TASK TO CARRY OUT
Gather each line of the records where "against" appears.

GIVEN RECORDS
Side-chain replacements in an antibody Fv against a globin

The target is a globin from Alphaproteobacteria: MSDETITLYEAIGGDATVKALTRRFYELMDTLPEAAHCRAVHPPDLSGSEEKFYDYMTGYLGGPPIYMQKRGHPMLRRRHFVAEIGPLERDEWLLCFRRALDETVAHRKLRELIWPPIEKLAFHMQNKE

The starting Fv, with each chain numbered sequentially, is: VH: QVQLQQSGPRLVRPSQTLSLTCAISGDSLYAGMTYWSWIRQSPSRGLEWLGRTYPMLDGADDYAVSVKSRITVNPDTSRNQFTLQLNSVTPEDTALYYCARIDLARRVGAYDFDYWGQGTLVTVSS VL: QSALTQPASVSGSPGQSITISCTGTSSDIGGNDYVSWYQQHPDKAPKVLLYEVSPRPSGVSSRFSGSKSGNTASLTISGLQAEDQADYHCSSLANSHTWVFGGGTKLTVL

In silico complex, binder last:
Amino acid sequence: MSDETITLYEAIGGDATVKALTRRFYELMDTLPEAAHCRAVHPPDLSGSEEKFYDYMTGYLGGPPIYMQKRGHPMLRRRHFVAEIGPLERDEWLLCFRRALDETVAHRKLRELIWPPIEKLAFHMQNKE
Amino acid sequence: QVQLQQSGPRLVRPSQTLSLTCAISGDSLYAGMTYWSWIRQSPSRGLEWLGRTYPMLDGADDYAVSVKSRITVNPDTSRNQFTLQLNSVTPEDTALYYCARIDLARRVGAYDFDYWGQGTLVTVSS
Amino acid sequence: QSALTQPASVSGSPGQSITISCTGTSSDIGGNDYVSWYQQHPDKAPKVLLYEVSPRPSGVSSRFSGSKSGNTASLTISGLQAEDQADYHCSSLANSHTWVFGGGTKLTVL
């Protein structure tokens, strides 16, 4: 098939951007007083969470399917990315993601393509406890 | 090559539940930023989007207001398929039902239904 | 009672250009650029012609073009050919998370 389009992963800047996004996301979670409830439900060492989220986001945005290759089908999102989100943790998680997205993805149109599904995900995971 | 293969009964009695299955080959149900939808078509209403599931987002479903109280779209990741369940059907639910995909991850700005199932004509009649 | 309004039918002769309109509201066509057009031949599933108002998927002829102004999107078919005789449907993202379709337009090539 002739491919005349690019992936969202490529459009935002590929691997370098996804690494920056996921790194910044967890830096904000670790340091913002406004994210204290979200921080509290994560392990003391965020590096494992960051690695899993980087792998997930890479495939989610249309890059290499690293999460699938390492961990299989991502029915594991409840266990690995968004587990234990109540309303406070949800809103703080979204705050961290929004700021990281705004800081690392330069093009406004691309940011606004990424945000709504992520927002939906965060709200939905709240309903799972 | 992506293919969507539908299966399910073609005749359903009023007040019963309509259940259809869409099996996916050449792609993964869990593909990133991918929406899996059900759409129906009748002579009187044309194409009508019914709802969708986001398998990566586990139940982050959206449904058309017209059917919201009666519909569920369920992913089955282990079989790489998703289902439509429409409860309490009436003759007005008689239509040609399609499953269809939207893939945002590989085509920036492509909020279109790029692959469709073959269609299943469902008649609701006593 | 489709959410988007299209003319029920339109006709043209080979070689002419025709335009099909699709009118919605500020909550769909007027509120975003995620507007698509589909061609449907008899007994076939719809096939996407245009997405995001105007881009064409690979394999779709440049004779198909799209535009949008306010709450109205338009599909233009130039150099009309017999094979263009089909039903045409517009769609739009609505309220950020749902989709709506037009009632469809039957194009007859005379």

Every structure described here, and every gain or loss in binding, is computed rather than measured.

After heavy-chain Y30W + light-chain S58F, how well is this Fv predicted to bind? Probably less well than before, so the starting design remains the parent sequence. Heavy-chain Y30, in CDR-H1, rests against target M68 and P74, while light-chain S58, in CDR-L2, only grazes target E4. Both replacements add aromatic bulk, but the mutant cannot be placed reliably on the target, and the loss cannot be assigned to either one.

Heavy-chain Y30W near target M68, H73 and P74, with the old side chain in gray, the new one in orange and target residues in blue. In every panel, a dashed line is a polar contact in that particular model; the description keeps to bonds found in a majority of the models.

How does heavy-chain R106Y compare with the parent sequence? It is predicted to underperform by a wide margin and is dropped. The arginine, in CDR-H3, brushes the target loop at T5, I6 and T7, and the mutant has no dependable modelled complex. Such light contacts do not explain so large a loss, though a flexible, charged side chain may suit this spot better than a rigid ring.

ANSWER TO THE PROBLEM
Side-chain replacements in an antibody Fv against a globin
After heavy-chain Y30W + light-chain S58F, how well is this Fv predicted to bind? Probably less well than before, so the starting design remains the parent sequence. Heavy-chain Y30, in CDR-H1, rests against target M68 and P74, while light-chain S58, in CDR-L2, only grazes target E4. Both replacements add aromatic bulk, but the mutant cannot be placed reliably on the target, and the loss cannot be assigned to either one.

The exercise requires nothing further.